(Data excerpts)
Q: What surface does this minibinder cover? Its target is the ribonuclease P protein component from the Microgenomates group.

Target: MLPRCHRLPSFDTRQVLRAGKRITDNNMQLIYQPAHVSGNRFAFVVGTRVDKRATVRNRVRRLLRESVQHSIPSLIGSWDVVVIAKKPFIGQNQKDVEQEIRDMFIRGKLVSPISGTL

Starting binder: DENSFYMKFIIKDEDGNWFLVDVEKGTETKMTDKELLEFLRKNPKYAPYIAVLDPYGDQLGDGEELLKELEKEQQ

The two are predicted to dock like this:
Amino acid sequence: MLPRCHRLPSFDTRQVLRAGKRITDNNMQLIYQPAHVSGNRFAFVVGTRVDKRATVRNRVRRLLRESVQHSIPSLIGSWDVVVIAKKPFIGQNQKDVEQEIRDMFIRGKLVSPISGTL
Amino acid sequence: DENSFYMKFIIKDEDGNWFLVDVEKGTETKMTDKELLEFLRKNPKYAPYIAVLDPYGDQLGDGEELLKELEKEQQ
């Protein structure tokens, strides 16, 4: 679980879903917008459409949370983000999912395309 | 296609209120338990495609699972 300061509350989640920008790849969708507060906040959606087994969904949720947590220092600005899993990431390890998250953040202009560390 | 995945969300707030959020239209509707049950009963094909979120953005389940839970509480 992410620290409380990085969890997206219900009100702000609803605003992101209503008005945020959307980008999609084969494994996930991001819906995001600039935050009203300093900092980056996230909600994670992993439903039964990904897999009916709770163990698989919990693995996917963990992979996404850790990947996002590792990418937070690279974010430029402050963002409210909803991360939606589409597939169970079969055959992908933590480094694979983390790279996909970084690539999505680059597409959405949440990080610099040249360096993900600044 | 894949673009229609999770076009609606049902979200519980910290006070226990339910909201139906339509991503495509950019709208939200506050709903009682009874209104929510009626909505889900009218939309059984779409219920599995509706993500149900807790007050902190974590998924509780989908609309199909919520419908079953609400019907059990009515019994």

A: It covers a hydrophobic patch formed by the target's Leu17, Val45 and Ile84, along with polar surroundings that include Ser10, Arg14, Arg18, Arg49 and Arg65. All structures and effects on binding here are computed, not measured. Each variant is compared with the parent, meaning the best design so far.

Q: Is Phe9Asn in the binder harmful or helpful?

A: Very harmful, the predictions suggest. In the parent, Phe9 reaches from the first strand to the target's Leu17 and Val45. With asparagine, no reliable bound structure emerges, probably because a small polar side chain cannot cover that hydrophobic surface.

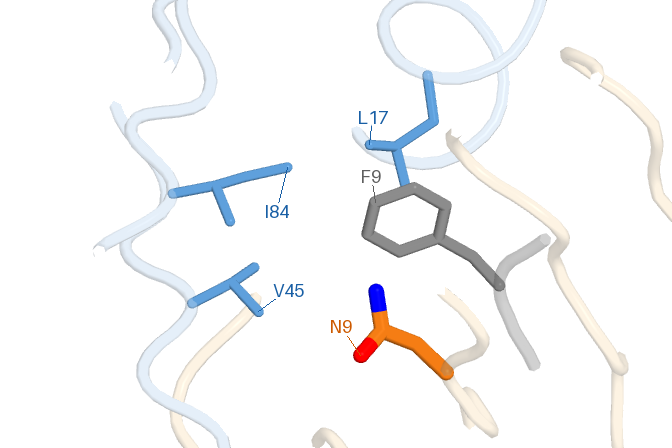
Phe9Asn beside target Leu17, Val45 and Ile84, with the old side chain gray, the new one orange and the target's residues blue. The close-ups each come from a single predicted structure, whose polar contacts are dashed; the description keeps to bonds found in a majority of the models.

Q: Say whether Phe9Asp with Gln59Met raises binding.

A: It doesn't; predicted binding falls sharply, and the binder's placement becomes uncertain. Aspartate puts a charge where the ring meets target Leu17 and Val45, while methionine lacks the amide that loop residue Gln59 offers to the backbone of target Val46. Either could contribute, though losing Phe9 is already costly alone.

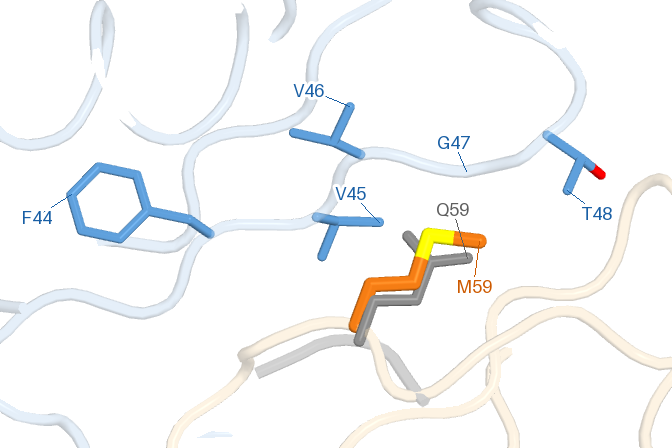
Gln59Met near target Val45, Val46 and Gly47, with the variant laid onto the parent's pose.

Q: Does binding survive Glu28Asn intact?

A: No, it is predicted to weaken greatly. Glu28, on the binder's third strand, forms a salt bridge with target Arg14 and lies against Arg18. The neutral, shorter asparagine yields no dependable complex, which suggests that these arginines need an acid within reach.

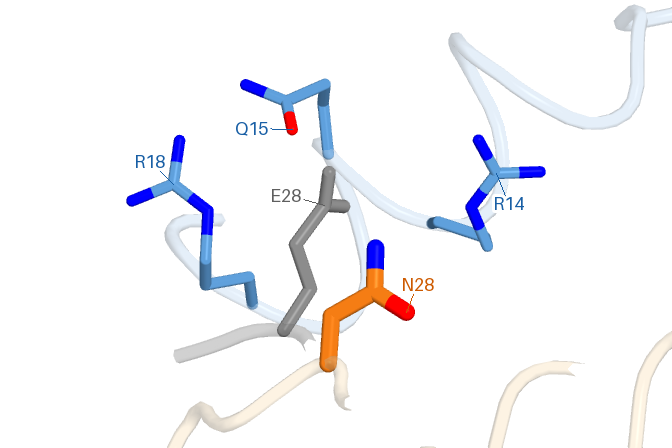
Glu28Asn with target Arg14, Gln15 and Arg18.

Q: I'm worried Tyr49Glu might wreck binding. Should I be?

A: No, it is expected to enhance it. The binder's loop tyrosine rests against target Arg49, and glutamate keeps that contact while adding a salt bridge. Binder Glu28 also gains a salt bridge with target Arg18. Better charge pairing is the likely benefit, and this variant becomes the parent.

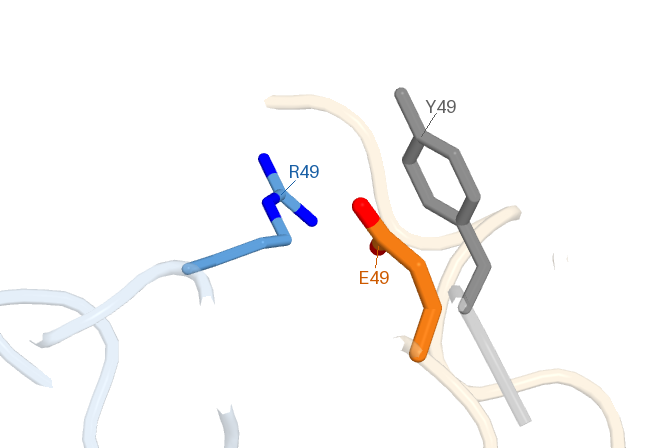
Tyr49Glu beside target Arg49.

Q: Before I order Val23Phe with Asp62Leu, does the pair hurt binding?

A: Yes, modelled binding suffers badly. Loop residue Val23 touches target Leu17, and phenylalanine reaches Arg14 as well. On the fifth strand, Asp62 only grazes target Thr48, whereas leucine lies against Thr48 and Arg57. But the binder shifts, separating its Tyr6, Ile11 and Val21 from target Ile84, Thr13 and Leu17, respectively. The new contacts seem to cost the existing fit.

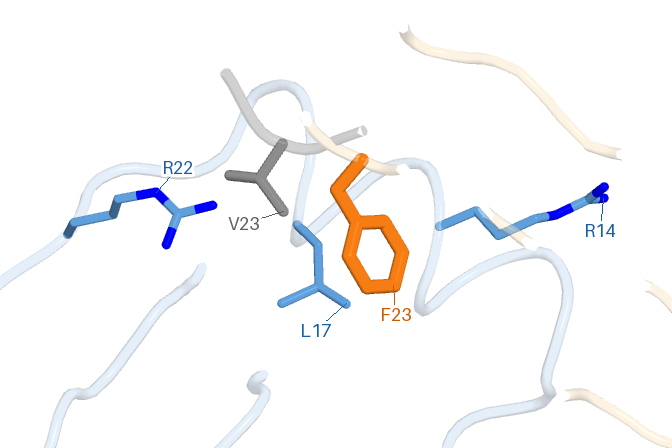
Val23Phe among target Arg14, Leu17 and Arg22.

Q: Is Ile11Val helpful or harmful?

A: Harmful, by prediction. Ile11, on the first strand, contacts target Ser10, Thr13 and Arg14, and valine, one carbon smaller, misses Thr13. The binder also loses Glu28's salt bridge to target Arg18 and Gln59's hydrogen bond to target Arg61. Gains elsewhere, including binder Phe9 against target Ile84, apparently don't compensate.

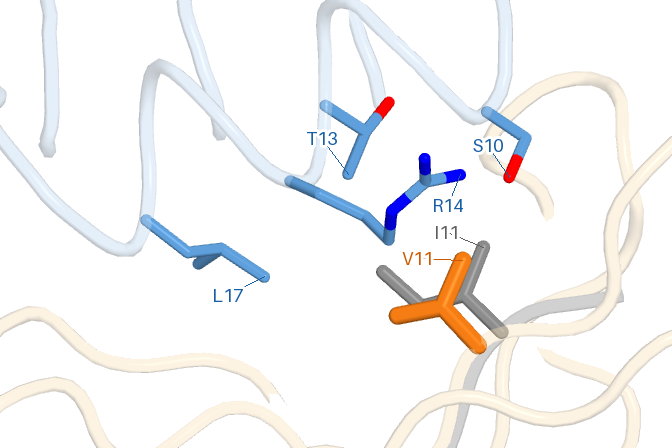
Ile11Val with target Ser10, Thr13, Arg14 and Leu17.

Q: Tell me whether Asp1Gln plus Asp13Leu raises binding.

▶ [Task instructions]:
Write the lines above out again exactly, excluding every picture.

▶ [Answer for the task]:
Q: What surface does this minibinder cover? Its target is the ribonuclease P protein component from the Microgenomates group.

Target: MLPRCHRLPSFDTRQVLRAGKRITDNNMQLIYQPAHVSGNRFAFVVGTRVDKRATVRNRVRRLLRESVQHSIPSLIGSWDVVVIAKKPFIGQNQKDVEQEIRDMFIRGKLVSPISGTL

Starting binder: DENSFYMKFIIKDEDGNWFLVDVEKGTETKMTDKELLEFLRKNPKYAPYIAVLDPYGDQLGDGEELLKELEKEQQ

The two are predicted to dock like this:
Amino acid sequence: MLPRCHRLPSFDTRQVLRAGKRITDNNMQLIYQPAHVSGNRFAFVVGTRVDKRATVRNRVRRLLRESVQHSIPSLIGSWDVVVIAKKPFIGQNQKDVEQEIRDMFIRGKLVSPISGTL
Amino acid sequence: DENSFYMKFIIKDEDGNWFLVDVEKGTETKMTDKELLEFLRKNPKYAPYIAVLDPYGDQLGDGEELLKELEKEQQ
């Protein structure tokens, strides 16, 4: 679980879903917008459409949370983000999912395309 | 296609209120338990495609699972 300061509350989640920008790849969708507060906040959606087994969904949720947590220092600005899993990431390890998250953040202009560390 | 995945969300707030959020239209509707049950009963094909979120953005389940839970509480 992410620290409380990085969890997206219900009100702000609803605003992101209503008005945020959307980008999609084969494994996930991001819906995001600039935050009203300093900092980056996230909600994670992993439903039964990904897999009916709770163990698989919990693995996917963990992979996404850790990947996002590792990418937070690279974010430029402050963002409210909803991360939606589409597939169970079969055959992908933590480094694979983390790279996909970084690539999505680059597409959405949440990080610099040249360096993900600044 | 894949673009229609999770076009609606049902979200519980910290006070226990339910909201139906339509991503495509950019709208939200506050709903009682009874209104929510009626909505889900009218939309059984779409219920599995509706993500149900807790007050902190974590998924509780989908609309199909919520419908079953609400019907059990009515019994």

A: It covers a hydrophobic patch formed by the target's Leu17, Val45 and Ile84, along with polar surroundings that include Ser10, Arg14, Arg18, Arg49 and Arg65. All structures and effects on binding here are computed, not measured. Each variant is compared with the parent, meaning the best design so far.

Q: Is Phe9Asn in the binder harmful or helpful?

A: Very harmful, the predictions suggest. In the parent, Phe9 reaches from the first strand to the target's Leu17 and Val45. With asparagine, no reliable bound structure emerges, probably because a small polar side chain cannot cover that hydrophobic surface.

Phe9Asn beside target Leu17, Val45 and Ile84, with the old side chain gray, the new one orange and the target's residues blue. The close-ups each come from a single predicted structure, whose polar contacts are dashed; the description keeps to bonds found in a majority of the models.

Q: Say whether Phe9Asp with Gln59Met raises binding.

A: It doesn't; predicted binding falls sharply, and the binder's placement becomes uncertain. Aspartate puts a charge where the ring meets target Leu17 and Val45, while methionine lacks the amide that loop residue Gln59 offers to the backbone of target Val46. Either could contribute, though losing Phe9 is already costly alone.

Gln59Met near target Val45, Val46 and Gly47, with the variant laid onto the parent's pose.

Q: Does binding survive Glu28Asn intact?

A: No, it is predicted to weaken greatly. Glu28, on the binder's third strand, forms a salt bridge with target Arg14 and lies against Arg18. The neutral, shorter asparagine yields no dependable complex, which suggests that these arginines need an acid within reach.

Glu28Asn with target Arg14, Gln15 and Arg18.

Q: I'm worried Tyr49Glu might wreck binding. Should I be?

A: No, it is expected to enhance it. The binder's loop tyrosine rests against target Arg49, and glutamate keeps that contact while adding a salt bridge. Binder Glu28 also gains a salt bridge with target Arg18. Better charge pairing is the likely benefit, and this variant becomes the parent.

Tyr49Glu beside target Arg49.

Q: Before I order Val23Phe with Asp62Leu, does the pair hurt binding?

A: Yes, modelled binding suffers badly. Loop residue Val23 touches target Leu17, and phenylalanine reaches Arg14 as well. On the fifth strand, Asp62 only grazes target Thr48, whereas leucine lies against Thr48 and Arg57. But the binder shifts, separating its Tyr6, Ile11 and Val21 from target Ile84, Thr13 and Leu17, respectively. The new contacts seem to cost the existing fit.

Val23Phe among target Arg14, Leu17 and Arg22.

Q: Is Ile11Val helpful or harmful?

A: Harmful, by prediction. Ile11, on the first strand, contacts target Ser10, Thr13 and Arg14, and valine, one carbon smaller, misses Thr13. The binder also loses Glu28's salt bridge to target Arg18 and Gln59's hydrogen bond to target Arg61. Gains elsewhere, including binder Phe9 against target Ile84, apparently don't compensate.

Ile11Val with target Ser10, Thr13, Arg14 and Leu17.

Q: Tell me whether Asp1Gln plus Asp13Leu raises binding.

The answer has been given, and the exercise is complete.